Mr. & Mrs. M & Charlie - Its certainly not like sunny California. We here in Chicago are keeping an eye on you thru CNN. Glad to know your all 3 OK. We've had quite a few experiences in the winter when the girls were little in Omaha, Nebraska and also the major tornado that just missed out house in Omaha. Its never dull from the midwest....east. I'll keep on reading your blog. Love your cousin Lou Hoppe
Hi Lou! Absolutely- if we've learned anything since leaving the west coast it's that the weather report actually means something out here! :) We're definitely all okay- hopefully power will be restored in the next day or so. Love to you & the rest of the family!
I just have no words and cannot even begin to fathom what it's like for you guys. I am so, so happy to hear you are safe and healthy, though. You are right: That is the important part. I was already feeling guilty because my area got off easily (the eye went right over us, so we had a nice 2 hour break instead of the terrible winds and rains you guys had). I had to stop watching the news. I'm just 30 or so miles from Atlantic City, and the photos just keep popping up. It's so unreal and heartbreaking. I can't even imagine. Hopefully you get your power back soon!
You're so sweet- thank you for the kind words! We're safe, our apt is safe, and our loved ones are all safe... I honestly can't ask for anything more. (Although if the powers that be are listening, hot water would be reeeally nice...) You should not for one second feel guilty about not being affected... I think I speak for all in saying it makes me much happier knowing that at least a few areas of NJ are doing okay!
Your account does seem much like some kind of a movie. I second the WOW!
It feels that way! If I'd had our little flip video camera charged, I would've taken some footage. It's definitely surreal... certainly an adventure we didn't think we'd have! ;)
Glad to hear you're alright. I've been keeping up with the news. Your blog was really good. You need to keep it for the future. Years from now you'll enjoy reading it. Maybe some day we'll meet. Our family has been scattering all over the country. I don't know if you know but we left Calif. for Nampa, Idaho along with our son Eric. Since Jack died Barry moved here too. We haven't experienced anything drastic, hope we never do. Sandy is a catastrophe and keeps getting worse for some. Good luck. Cousin Rose Coleman
Hi Cousin Rose! Thank you so much for stopping by my blog! We're now completely back to normal, but my heart just goes out for our poor NJ & NY neighbors still without power in this cold front.

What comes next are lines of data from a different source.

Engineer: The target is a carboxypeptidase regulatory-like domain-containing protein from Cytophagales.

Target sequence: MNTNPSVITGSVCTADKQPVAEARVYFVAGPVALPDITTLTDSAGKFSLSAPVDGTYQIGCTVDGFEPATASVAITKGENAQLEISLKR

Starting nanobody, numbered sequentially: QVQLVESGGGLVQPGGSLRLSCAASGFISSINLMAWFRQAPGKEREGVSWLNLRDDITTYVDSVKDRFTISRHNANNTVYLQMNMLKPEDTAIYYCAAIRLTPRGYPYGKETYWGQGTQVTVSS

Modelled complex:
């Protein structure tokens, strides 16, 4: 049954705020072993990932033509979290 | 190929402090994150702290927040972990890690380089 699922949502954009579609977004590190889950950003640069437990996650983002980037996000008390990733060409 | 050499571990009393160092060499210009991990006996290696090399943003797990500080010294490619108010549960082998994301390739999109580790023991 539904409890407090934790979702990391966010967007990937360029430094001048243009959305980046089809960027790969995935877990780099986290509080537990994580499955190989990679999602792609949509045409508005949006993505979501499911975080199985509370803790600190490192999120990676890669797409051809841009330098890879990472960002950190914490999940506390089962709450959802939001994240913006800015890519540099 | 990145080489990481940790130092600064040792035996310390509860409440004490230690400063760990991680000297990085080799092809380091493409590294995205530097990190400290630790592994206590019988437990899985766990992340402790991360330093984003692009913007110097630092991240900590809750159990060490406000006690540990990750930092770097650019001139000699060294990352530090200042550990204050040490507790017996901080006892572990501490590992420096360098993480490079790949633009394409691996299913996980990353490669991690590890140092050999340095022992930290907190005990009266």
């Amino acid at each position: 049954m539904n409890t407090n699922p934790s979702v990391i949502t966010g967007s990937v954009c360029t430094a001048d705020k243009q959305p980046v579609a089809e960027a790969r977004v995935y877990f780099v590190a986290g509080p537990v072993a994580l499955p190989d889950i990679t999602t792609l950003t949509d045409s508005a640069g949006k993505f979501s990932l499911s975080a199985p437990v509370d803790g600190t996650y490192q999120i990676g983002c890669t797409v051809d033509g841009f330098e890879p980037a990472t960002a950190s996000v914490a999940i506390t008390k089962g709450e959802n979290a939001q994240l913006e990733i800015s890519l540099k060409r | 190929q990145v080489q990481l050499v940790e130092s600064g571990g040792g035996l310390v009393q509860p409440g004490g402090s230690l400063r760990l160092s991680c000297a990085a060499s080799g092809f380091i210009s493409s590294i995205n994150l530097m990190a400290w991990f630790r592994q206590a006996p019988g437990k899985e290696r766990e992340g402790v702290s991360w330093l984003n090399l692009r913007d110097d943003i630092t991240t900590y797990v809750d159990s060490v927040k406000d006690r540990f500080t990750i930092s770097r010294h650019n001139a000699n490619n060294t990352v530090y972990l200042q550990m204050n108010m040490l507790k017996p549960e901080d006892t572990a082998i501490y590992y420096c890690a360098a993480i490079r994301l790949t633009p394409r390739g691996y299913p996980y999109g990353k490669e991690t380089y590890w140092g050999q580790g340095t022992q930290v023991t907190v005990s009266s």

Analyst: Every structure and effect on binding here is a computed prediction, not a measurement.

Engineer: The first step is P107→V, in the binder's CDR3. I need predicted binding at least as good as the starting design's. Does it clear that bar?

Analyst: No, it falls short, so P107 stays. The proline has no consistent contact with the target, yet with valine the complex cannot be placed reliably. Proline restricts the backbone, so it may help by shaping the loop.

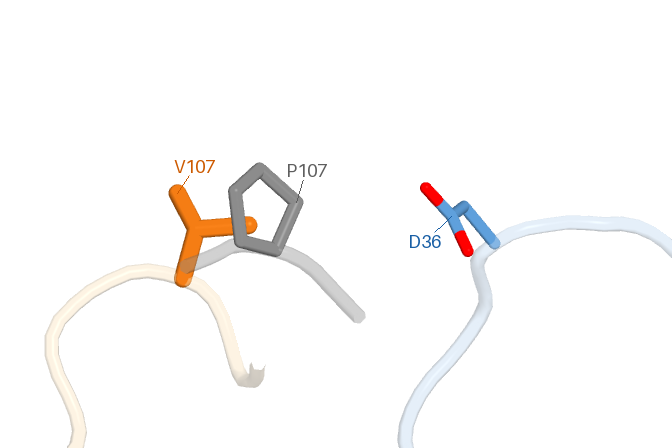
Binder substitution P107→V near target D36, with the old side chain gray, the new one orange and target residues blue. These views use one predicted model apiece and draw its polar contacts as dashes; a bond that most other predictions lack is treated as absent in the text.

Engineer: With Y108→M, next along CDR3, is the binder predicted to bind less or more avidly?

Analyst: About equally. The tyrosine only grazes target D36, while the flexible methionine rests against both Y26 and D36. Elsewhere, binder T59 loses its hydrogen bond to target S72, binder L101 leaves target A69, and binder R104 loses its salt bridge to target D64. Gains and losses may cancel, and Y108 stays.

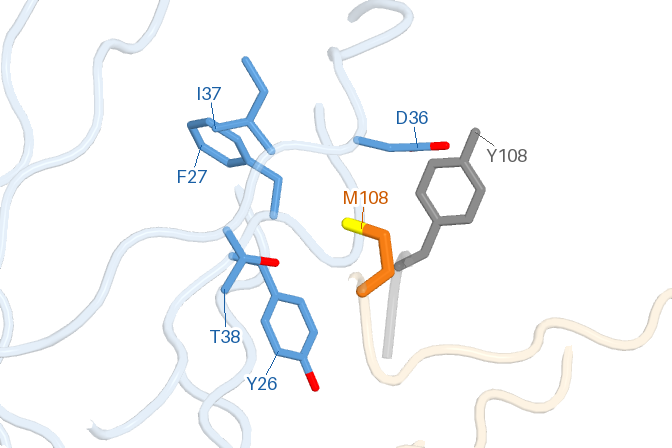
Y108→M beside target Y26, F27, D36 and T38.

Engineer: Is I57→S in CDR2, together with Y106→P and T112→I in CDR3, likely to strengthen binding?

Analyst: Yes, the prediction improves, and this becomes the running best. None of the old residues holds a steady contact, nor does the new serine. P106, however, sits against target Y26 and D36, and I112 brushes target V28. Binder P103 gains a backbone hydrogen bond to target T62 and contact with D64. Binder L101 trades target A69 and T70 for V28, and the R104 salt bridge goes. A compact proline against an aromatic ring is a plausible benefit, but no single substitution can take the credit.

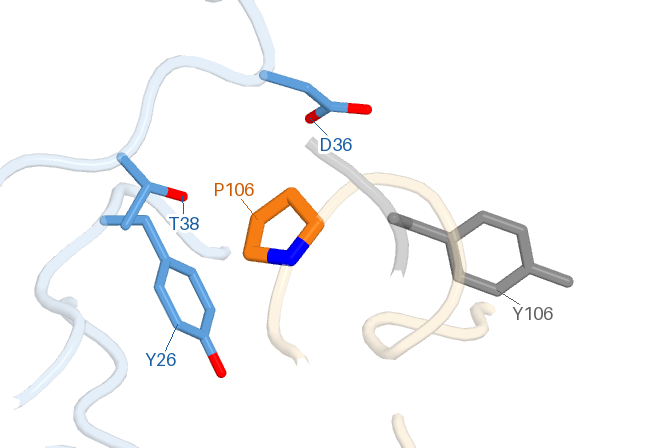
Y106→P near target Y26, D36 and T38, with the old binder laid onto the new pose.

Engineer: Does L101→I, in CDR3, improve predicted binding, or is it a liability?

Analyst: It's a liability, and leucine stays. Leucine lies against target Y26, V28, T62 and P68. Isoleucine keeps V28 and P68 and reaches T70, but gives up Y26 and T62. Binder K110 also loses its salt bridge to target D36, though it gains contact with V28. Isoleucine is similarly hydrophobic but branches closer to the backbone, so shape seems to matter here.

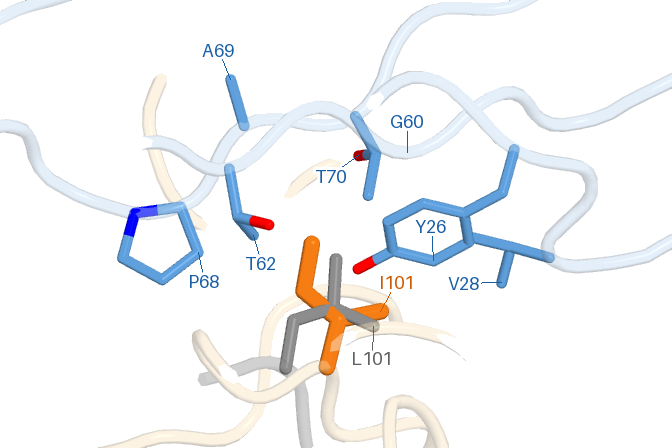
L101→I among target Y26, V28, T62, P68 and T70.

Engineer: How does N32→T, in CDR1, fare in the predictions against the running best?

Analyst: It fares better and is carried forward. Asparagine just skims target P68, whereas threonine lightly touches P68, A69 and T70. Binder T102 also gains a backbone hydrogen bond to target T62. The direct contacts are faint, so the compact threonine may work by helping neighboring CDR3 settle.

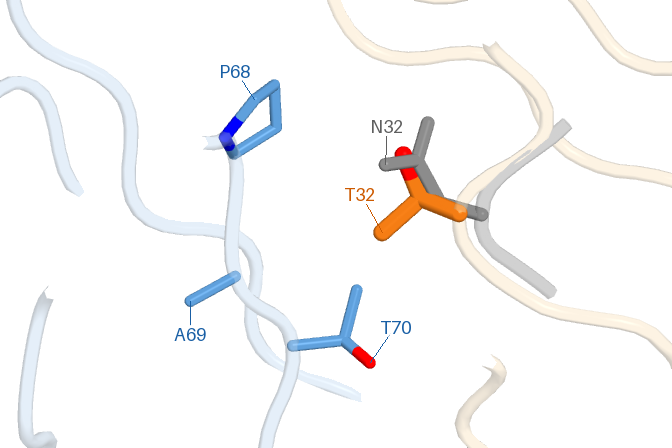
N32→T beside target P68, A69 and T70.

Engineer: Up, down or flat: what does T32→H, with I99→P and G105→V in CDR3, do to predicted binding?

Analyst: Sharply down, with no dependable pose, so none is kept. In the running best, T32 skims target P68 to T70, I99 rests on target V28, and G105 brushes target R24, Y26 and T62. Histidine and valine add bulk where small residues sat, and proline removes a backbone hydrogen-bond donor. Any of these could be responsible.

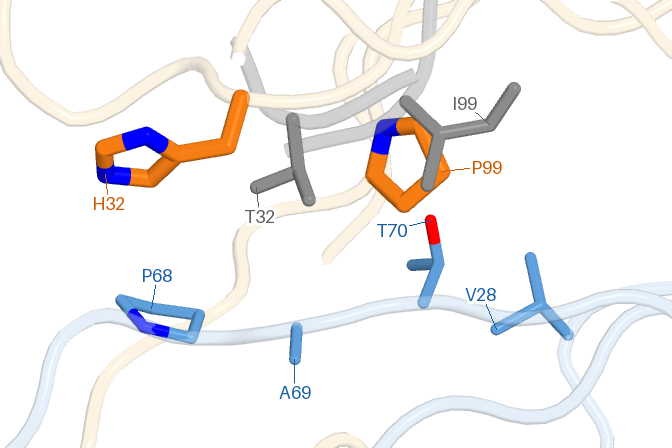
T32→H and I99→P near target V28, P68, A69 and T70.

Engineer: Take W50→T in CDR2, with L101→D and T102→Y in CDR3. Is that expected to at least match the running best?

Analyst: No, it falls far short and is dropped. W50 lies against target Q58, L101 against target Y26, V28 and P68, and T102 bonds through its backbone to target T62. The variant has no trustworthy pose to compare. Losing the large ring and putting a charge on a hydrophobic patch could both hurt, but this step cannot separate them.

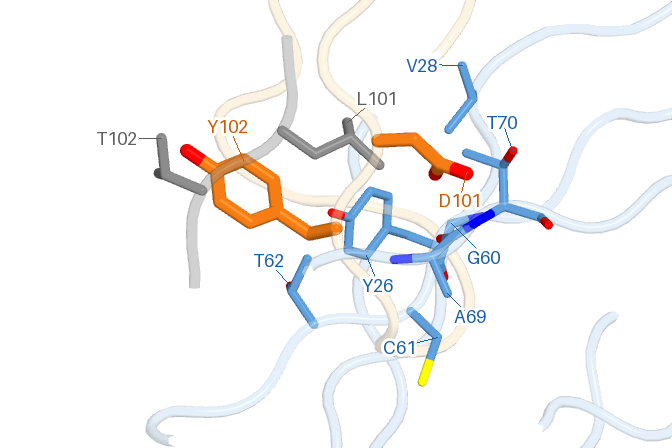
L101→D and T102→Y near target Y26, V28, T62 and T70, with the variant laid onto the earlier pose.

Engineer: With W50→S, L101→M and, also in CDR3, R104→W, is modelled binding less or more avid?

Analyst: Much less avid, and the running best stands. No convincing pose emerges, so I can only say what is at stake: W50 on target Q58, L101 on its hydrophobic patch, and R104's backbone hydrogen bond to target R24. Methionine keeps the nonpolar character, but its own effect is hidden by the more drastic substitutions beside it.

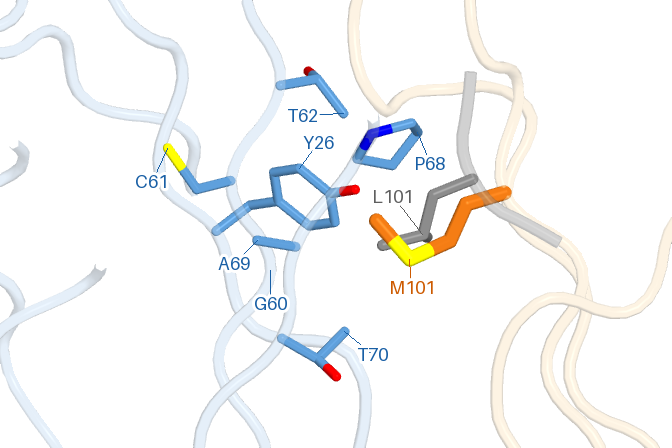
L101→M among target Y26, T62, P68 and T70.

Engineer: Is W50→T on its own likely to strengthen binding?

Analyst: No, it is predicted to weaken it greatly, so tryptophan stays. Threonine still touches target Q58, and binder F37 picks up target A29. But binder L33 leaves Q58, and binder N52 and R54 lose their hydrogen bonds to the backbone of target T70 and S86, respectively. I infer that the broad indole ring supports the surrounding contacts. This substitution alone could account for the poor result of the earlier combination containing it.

Thanks again for all your well wishes.
Glad you made it through the storm with no major damage.
Thank you! I'm so thankful that we only encountered minor inconveniences... absolutely nothing compared to what others have gone (and are still going) through!

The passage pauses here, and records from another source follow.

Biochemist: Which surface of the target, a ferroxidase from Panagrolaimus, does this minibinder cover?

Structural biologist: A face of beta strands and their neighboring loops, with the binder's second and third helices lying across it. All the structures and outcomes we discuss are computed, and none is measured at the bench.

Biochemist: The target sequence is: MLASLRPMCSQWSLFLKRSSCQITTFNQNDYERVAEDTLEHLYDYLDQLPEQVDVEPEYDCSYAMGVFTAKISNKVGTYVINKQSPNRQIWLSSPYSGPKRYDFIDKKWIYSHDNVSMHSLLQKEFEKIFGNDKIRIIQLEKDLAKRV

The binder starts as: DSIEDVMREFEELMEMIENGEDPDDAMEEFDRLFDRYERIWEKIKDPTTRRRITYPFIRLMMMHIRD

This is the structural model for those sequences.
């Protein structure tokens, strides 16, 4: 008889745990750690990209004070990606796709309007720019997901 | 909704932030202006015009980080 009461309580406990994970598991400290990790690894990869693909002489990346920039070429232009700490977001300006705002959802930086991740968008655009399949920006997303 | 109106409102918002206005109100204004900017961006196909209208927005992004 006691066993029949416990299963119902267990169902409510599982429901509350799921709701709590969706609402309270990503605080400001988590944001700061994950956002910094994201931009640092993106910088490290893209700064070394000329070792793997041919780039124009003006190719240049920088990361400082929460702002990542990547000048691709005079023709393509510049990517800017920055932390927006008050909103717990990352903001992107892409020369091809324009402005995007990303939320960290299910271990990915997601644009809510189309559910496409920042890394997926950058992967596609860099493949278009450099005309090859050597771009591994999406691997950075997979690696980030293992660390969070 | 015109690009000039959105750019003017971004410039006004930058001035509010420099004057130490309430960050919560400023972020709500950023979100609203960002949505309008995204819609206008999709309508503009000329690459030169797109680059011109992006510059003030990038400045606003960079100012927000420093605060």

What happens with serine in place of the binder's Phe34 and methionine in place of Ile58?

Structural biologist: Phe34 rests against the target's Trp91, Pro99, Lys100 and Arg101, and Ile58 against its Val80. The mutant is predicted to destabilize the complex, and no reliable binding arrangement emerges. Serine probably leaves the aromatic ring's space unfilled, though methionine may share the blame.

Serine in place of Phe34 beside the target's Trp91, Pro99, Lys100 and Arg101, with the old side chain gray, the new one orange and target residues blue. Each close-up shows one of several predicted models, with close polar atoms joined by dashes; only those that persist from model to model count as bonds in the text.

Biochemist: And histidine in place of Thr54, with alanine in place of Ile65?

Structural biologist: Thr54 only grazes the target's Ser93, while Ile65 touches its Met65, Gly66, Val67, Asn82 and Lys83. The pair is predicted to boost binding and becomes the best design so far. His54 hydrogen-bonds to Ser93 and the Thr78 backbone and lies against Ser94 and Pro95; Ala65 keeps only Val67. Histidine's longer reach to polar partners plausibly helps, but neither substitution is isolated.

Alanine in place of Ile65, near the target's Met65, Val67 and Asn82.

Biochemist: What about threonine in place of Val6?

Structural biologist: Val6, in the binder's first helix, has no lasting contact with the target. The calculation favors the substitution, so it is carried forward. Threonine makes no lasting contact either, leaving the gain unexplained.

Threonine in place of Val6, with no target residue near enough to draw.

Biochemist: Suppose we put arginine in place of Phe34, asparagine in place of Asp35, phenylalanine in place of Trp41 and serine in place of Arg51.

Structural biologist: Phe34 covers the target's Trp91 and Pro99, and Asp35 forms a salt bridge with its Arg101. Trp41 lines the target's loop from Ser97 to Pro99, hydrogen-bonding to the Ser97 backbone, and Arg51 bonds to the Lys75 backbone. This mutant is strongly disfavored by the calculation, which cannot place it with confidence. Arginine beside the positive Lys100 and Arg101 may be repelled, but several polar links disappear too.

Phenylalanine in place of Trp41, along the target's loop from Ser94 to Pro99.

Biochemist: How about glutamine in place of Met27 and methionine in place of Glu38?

This is the kind of thing that reminds people to be serious about getting ready for disaster. It's something I've always done to a certain extent, because my home town is a seismically active area and my current residence is more or less on top of a fault line. However the Christchurch earthquakes prodded me into getting more serious. I now have food and water for at least a week, plus battery lights and a camp stove. If you're thinking about doing something similar, this might help - http://www.getthru.govt.nz/web/GetThru.nsf
So true- and thank you for this wonderful resource! We always had an earthquake kit in CA, but it somehow didn't make the move to NY. This was definitely a reminder that every home needs one... just in case. Did you sustain any damage during the Christchurch quakes?

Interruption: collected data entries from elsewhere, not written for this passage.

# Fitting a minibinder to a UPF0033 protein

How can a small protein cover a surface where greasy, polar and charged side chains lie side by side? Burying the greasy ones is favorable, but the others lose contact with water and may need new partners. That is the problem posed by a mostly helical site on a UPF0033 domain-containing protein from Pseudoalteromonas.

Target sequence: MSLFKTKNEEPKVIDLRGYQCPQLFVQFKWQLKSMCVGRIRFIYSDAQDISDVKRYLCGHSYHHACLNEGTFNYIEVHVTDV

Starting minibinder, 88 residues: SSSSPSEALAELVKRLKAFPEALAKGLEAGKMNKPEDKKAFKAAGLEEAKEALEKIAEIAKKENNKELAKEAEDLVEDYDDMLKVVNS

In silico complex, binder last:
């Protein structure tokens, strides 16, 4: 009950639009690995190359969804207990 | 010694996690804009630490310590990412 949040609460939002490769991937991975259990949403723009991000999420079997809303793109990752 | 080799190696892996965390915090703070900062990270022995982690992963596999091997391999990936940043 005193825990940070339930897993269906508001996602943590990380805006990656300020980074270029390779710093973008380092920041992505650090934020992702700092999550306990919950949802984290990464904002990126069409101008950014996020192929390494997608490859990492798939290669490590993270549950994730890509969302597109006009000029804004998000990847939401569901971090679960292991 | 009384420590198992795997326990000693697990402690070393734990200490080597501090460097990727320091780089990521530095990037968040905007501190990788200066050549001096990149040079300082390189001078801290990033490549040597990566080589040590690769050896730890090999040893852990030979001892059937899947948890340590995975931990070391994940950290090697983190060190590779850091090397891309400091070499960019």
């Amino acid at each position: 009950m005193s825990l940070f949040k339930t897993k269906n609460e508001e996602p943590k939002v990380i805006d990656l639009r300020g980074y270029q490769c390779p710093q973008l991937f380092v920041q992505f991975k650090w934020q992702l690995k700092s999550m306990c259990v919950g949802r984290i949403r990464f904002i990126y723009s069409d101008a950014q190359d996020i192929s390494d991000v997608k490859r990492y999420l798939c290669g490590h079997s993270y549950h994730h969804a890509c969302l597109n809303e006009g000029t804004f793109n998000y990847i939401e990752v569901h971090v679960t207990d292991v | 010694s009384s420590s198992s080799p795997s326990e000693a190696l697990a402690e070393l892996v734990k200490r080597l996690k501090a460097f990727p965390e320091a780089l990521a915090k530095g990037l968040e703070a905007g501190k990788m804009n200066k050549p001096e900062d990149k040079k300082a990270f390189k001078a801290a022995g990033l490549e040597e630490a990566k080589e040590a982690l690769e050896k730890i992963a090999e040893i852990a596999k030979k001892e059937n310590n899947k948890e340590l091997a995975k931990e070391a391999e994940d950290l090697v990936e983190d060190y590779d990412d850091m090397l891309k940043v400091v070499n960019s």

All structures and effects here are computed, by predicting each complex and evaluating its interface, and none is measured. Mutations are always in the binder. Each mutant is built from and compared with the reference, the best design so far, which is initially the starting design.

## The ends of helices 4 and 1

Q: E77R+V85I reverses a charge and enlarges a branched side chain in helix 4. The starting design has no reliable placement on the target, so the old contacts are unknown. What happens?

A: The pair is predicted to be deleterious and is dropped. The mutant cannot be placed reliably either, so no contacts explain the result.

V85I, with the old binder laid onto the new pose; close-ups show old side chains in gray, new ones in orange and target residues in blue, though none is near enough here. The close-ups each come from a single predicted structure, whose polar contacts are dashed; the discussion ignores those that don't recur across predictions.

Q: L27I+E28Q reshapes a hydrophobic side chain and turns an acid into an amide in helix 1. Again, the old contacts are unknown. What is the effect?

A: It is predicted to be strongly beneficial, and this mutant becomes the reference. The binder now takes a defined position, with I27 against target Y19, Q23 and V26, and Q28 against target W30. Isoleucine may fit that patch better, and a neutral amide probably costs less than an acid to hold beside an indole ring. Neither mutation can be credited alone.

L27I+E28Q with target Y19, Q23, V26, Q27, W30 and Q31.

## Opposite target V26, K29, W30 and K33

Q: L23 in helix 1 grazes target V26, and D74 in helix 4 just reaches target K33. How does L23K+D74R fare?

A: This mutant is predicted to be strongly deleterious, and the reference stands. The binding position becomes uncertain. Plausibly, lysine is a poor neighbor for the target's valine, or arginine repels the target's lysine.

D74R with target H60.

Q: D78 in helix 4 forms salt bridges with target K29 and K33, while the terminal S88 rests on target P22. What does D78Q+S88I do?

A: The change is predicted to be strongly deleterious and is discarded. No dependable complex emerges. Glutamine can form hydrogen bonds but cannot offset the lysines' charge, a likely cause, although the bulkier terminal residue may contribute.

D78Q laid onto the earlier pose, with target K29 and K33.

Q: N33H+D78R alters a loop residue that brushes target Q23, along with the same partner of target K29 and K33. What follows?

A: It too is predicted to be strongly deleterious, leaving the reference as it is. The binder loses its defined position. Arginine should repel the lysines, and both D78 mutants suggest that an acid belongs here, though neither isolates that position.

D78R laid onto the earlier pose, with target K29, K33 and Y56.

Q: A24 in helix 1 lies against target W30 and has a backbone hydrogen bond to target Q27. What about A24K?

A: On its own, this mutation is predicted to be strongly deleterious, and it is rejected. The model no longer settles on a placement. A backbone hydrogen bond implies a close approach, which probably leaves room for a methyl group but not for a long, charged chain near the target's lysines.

I'm in Wellington, so too far away for damage. Like many others here, I didn't even feel the shaking, however I work for a government agency, so we went into full emergency mode after the February quake and I got pulled off my regular job for a little bit. Just hearing the reports coming through from people on the ground made me really conscious of what it would take to get through a disaster of any kind.
That is crazy. Glad you both are safe!!! Great post as usual though. You certainly know how to take the best out of every situation and turn it around! BTW, I use a Flip too. I LOVE my Flip! - Nicole
Thank you! Safe and sooo appreciative of a hot shower! :) Yay for Flips! Aren't they just the best?